First, due to the peculiar nature of how a quantum computer works, it is challenging to input classical data such as financial transactions or pictures. One way to tackle this problem is to use “quantum data”; it is much easier to deal with data that is already quantum, such as information about the inner working of a quantum computer or data that is produced by quantum sensors (i.e. sensors that produce data in quantum state). Another way is to perform what is called a quantum state preparation of the classical data. One way that scientists can do this in laboratories is to use polarization of photons in order to encode zeros and ones of classical data into physical degrees of freedom required for quantum processing of the data.
Finally, after researchers have successfully fed quantum machines with data that it can read, and also written and implemented algorithms to process their data, they still have a problem: it is often hard to read the results accurately. The result of quantum operations is a quantum state, which can be thought of as a special probability distribution. Obtaining classical information about the quantum state requires “measurement”. To fully characterize a quantum system (i.e. obtain the results), a researcher would have to repeat the measurement (and quite possibly all computations that led to the state), just like when she is sampling an unknown probability distribution. They need to do this repetitive task in order to understand what the quantum system did to the data, and to be able to have a classical interpretation of the results. These challenges will require substantive work as QML transfers from research laboratories and into science-based startups.
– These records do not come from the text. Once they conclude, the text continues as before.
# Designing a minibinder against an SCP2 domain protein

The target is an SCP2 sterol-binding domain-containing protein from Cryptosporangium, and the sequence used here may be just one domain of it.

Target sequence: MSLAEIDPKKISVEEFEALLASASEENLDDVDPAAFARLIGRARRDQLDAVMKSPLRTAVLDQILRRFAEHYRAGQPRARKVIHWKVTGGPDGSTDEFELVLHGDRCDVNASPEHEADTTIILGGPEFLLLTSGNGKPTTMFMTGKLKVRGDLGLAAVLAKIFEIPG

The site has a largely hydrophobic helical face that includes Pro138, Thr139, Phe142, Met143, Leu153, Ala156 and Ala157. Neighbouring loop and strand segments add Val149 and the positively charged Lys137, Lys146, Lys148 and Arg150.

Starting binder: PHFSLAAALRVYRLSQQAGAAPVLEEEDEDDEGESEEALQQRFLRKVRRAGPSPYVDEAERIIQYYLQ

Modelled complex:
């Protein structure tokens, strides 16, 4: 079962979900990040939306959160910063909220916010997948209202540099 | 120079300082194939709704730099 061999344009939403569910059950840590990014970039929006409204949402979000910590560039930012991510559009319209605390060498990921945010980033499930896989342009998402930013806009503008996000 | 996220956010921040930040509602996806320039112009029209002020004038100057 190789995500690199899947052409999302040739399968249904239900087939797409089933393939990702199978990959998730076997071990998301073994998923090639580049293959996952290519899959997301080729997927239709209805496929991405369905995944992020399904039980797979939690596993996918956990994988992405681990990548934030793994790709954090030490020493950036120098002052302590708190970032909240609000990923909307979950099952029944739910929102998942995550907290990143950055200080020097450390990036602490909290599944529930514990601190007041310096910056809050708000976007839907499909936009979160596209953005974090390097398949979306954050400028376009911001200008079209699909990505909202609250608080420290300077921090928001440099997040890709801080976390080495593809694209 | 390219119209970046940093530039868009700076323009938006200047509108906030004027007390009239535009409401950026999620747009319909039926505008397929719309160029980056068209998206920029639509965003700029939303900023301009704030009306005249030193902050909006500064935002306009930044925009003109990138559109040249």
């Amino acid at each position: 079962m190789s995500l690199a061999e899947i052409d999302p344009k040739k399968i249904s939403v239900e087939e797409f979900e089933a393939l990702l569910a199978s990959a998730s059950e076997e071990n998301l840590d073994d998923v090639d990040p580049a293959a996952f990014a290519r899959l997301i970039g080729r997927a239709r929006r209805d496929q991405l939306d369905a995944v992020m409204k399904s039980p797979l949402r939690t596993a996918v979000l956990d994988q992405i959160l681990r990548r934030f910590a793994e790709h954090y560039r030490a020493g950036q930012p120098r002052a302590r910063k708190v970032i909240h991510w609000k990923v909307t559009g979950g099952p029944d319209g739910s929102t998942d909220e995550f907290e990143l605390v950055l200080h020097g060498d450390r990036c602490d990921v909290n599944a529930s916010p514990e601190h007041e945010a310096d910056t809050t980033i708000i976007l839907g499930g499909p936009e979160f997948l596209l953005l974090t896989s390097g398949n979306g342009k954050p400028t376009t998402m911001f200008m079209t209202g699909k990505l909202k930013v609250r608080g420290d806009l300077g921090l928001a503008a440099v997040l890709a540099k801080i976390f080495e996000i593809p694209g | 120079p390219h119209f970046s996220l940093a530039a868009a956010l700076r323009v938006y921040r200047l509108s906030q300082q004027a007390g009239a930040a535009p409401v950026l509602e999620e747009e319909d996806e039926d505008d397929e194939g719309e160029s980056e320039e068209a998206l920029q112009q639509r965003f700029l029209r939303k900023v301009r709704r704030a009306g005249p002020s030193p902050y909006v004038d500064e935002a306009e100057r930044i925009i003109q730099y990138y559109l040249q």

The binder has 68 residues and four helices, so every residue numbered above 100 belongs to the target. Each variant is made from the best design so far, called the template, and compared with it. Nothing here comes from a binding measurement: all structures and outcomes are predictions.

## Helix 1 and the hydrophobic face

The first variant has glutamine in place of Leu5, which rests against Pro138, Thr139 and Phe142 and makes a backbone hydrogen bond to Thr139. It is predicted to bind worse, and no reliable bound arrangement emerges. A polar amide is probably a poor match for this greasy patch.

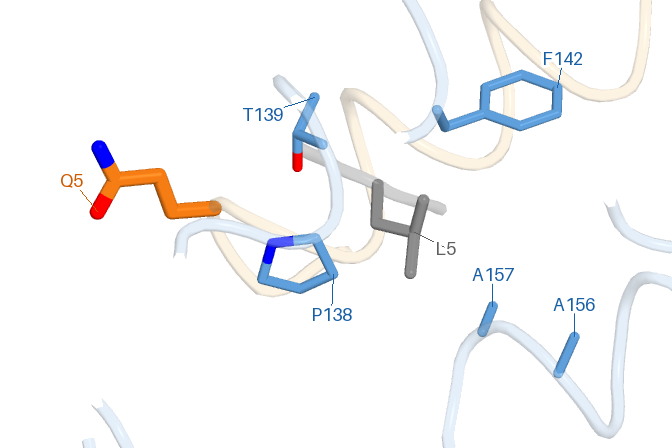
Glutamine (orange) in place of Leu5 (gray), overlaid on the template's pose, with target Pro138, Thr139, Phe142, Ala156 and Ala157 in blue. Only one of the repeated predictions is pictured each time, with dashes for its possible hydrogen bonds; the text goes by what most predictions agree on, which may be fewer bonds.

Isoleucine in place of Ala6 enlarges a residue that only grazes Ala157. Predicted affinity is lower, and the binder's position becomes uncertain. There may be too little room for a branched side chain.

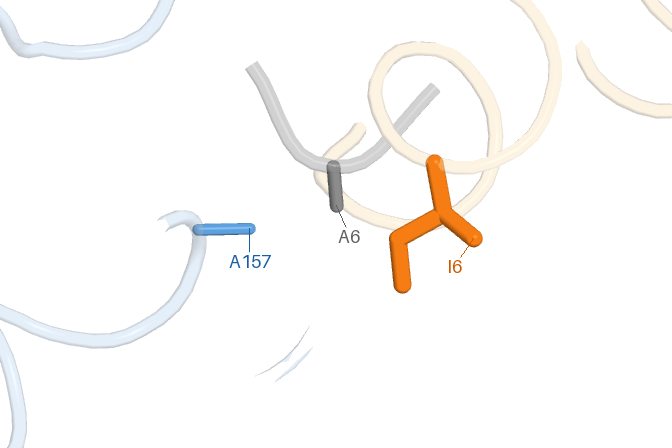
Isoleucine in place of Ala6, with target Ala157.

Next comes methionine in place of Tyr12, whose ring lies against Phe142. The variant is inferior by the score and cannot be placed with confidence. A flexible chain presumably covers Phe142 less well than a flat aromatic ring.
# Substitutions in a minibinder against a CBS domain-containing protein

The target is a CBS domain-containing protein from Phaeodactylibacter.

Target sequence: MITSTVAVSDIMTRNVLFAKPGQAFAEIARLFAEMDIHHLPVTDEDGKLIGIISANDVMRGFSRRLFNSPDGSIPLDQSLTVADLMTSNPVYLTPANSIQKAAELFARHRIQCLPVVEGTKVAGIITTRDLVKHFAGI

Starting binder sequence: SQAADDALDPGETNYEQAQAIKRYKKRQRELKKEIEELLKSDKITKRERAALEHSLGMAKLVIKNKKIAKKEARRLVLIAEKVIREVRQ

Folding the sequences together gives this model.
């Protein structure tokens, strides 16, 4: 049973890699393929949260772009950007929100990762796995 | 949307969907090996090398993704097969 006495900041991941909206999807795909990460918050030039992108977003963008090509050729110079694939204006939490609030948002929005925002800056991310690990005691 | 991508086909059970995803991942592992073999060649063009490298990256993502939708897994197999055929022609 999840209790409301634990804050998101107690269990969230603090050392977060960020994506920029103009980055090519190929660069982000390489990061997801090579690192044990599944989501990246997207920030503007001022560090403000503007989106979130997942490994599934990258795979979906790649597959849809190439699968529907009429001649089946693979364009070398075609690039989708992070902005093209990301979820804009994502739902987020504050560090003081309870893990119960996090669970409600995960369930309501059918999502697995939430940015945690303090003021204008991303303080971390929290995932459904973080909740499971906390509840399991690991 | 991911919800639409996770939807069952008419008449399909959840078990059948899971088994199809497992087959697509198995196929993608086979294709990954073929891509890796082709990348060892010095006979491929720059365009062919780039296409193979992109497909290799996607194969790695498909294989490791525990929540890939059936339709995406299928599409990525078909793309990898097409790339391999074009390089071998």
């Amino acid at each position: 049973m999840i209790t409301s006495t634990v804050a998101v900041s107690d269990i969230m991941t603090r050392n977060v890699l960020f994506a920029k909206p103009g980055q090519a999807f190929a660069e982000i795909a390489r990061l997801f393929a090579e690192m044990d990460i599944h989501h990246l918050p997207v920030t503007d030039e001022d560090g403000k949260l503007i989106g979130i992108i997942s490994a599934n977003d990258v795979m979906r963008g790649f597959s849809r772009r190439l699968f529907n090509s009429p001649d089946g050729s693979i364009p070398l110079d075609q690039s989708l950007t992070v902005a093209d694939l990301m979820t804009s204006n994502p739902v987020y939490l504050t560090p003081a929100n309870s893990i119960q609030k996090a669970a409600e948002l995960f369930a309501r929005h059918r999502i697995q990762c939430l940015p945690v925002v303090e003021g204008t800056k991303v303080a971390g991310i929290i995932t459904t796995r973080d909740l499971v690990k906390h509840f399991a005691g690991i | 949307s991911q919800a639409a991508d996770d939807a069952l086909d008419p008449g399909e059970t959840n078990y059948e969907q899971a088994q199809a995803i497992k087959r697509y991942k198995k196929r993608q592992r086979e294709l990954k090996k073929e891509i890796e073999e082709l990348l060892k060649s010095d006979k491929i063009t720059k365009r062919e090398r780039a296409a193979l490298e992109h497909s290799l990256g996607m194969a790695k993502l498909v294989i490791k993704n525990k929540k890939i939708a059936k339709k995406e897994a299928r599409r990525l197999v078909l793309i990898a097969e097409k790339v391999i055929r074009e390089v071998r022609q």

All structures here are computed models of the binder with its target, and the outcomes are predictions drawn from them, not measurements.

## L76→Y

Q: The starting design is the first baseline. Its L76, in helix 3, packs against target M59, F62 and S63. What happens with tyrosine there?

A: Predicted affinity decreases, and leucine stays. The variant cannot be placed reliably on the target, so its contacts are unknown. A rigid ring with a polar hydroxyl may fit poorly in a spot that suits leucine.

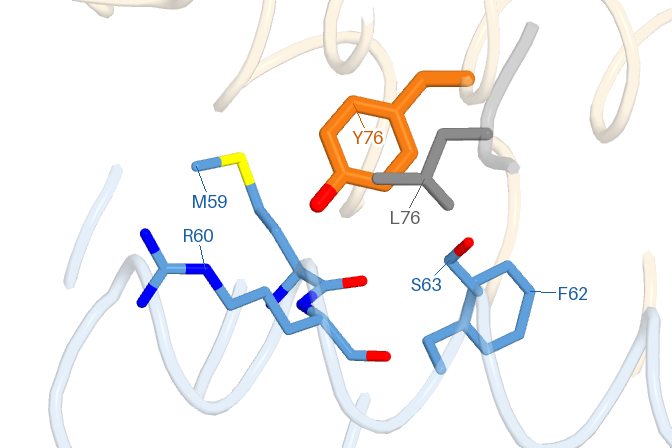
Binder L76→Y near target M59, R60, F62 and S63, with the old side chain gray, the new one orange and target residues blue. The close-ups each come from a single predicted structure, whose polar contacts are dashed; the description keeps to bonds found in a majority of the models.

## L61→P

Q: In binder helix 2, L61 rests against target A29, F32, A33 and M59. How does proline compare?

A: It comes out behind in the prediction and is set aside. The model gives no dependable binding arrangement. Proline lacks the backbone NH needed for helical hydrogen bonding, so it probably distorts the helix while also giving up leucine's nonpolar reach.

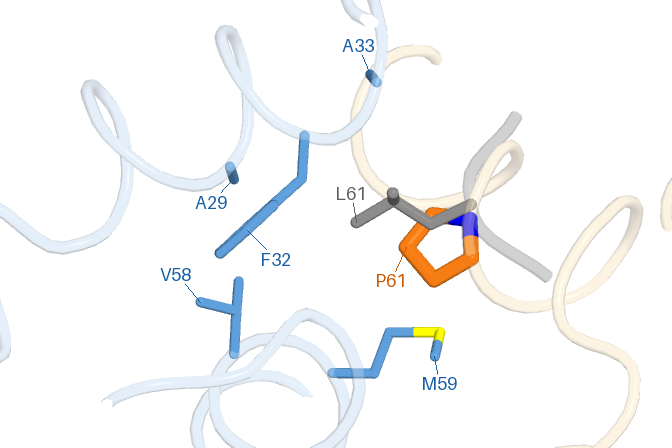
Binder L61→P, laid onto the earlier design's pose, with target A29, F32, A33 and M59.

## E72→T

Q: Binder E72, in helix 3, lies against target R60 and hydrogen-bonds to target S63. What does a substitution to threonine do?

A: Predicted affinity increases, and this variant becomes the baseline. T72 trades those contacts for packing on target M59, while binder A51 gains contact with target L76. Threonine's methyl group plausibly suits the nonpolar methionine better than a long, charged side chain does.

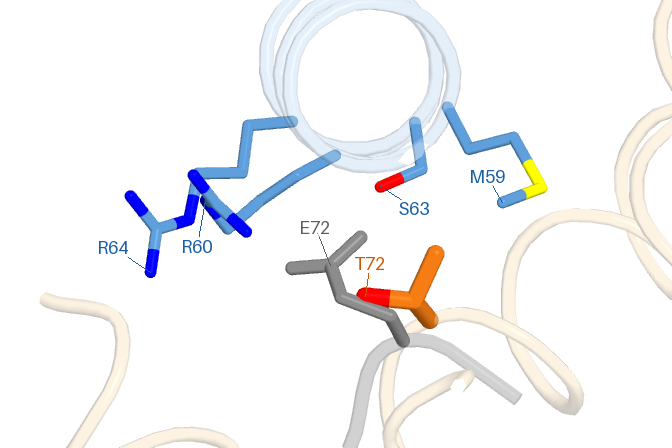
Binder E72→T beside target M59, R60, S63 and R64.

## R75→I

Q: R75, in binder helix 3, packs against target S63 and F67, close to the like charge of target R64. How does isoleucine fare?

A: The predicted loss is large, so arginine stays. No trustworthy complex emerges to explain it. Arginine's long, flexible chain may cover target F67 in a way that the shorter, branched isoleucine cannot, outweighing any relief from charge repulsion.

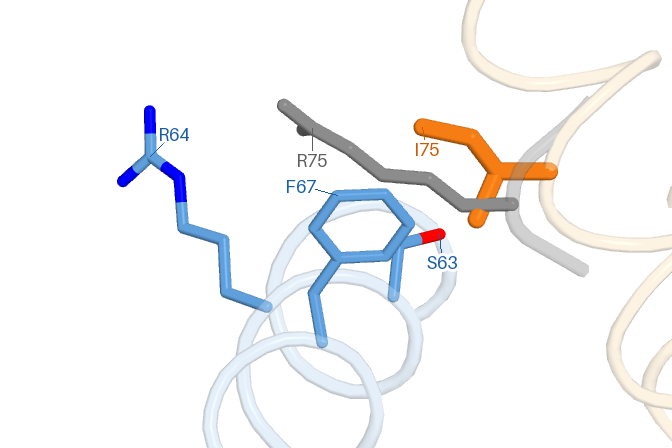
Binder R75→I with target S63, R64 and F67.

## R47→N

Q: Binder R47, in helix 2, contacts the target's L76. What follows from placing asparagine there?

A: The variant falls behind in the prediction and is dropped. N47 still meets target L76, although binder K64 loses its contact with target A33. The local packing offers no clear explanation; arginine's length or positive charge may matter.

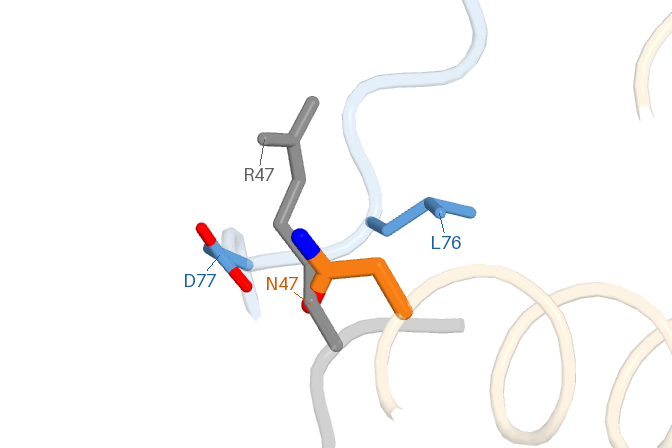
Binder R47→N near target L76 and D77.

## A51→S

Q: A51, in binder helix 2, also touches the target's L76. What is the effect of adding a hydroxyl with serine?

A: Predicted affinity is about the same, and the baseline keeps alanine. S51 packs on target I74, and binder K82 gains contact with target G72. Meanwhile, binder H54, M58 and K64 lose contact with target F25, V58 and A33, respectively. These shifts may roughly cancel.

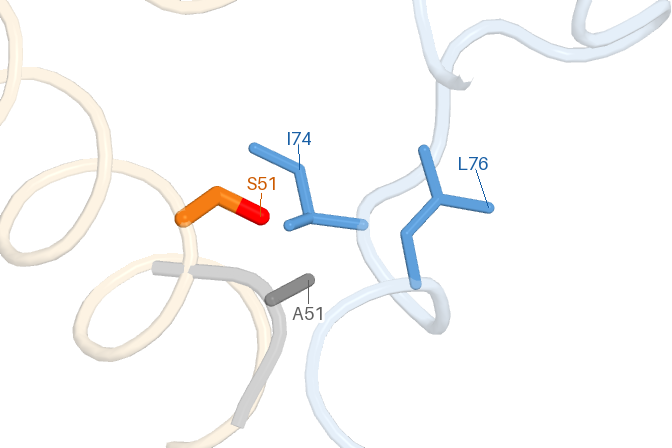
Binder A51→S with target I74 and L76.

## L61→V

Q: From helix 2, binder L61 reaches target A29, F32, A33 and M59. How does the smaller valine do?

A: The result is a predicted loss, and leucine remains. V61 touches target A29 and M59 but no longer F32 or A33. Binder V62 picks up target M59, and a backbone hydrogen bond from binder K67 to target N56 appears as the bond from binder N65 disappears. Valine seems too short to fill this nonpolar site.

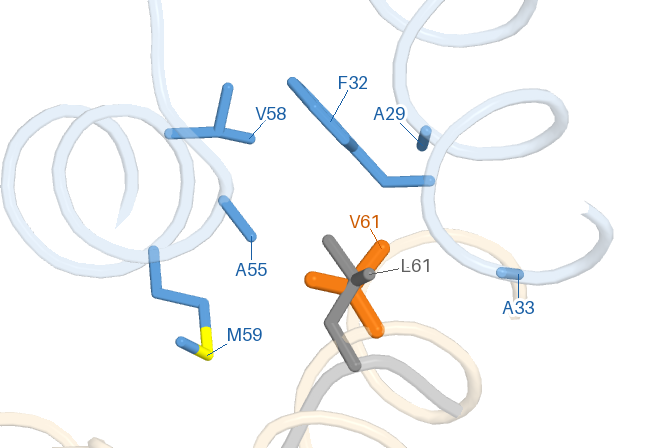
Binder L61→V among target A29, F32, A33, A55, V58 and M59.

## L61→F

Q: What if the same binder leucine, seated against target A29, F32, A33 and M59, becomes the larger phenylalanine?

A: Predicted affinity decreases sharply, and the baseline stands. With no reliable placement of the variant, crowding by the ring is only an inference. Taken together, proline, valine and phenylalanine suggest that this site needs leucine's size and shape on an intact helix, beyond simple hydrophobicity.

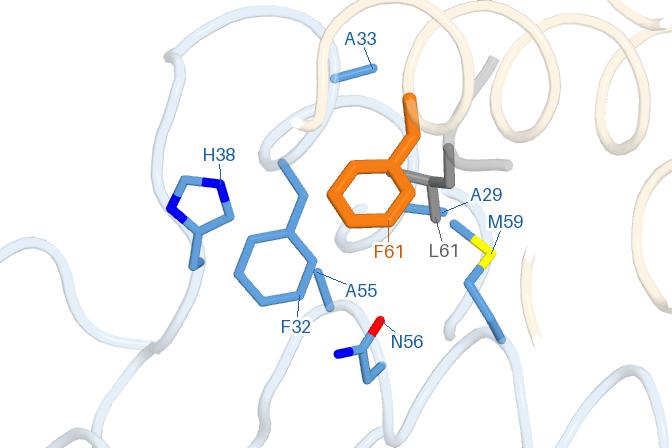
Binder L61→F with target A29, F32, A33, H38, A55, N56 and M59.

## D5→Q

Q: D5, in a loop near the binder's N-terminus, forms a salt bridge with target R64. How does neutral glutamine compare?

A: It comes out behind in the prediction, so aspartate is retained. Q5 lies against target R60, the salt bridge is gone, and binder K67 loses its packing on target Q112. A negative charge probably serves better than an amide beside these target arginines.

Going back to my research on the trajectory of artificial intelligence from an ignored idea in 1970s to one of the most exciting sources of scientific research and core technology of startups today, QML has the potential to bring about the next wave of technological shock and create a step function reduction in the cost of prediction (see “The Simple Economics of Machine Learning”, by Ajay Agrawal, Joshua Gans and Avi Goldfarb).
Both machine learning and quantum information processing are rapidly growing and have their own uncertainties. Quantum machine learning is a space where these two strands of research act as complements of each other and every step forward in one is an opportunity of improvement in the other. Some of the complexities and challenges stated above are easier to manage when the goal is to build intelligent systems that learn from data. In addition, machine learning may itself enable scaling up quantum information processing, which can eventually lead to building scalable quantum computers. While collecting and storing vast amounts of data are becoming so cheap that it is no longer a concern, machine learning community is coming up with faster and more efficient methods and techniques to learn from this data. What determines how fast we capitalize on our data and models is computational power, and quantum machine learning is showing the much promise needed in order to be our best bet yet for building both intelligent systems and quantum computers.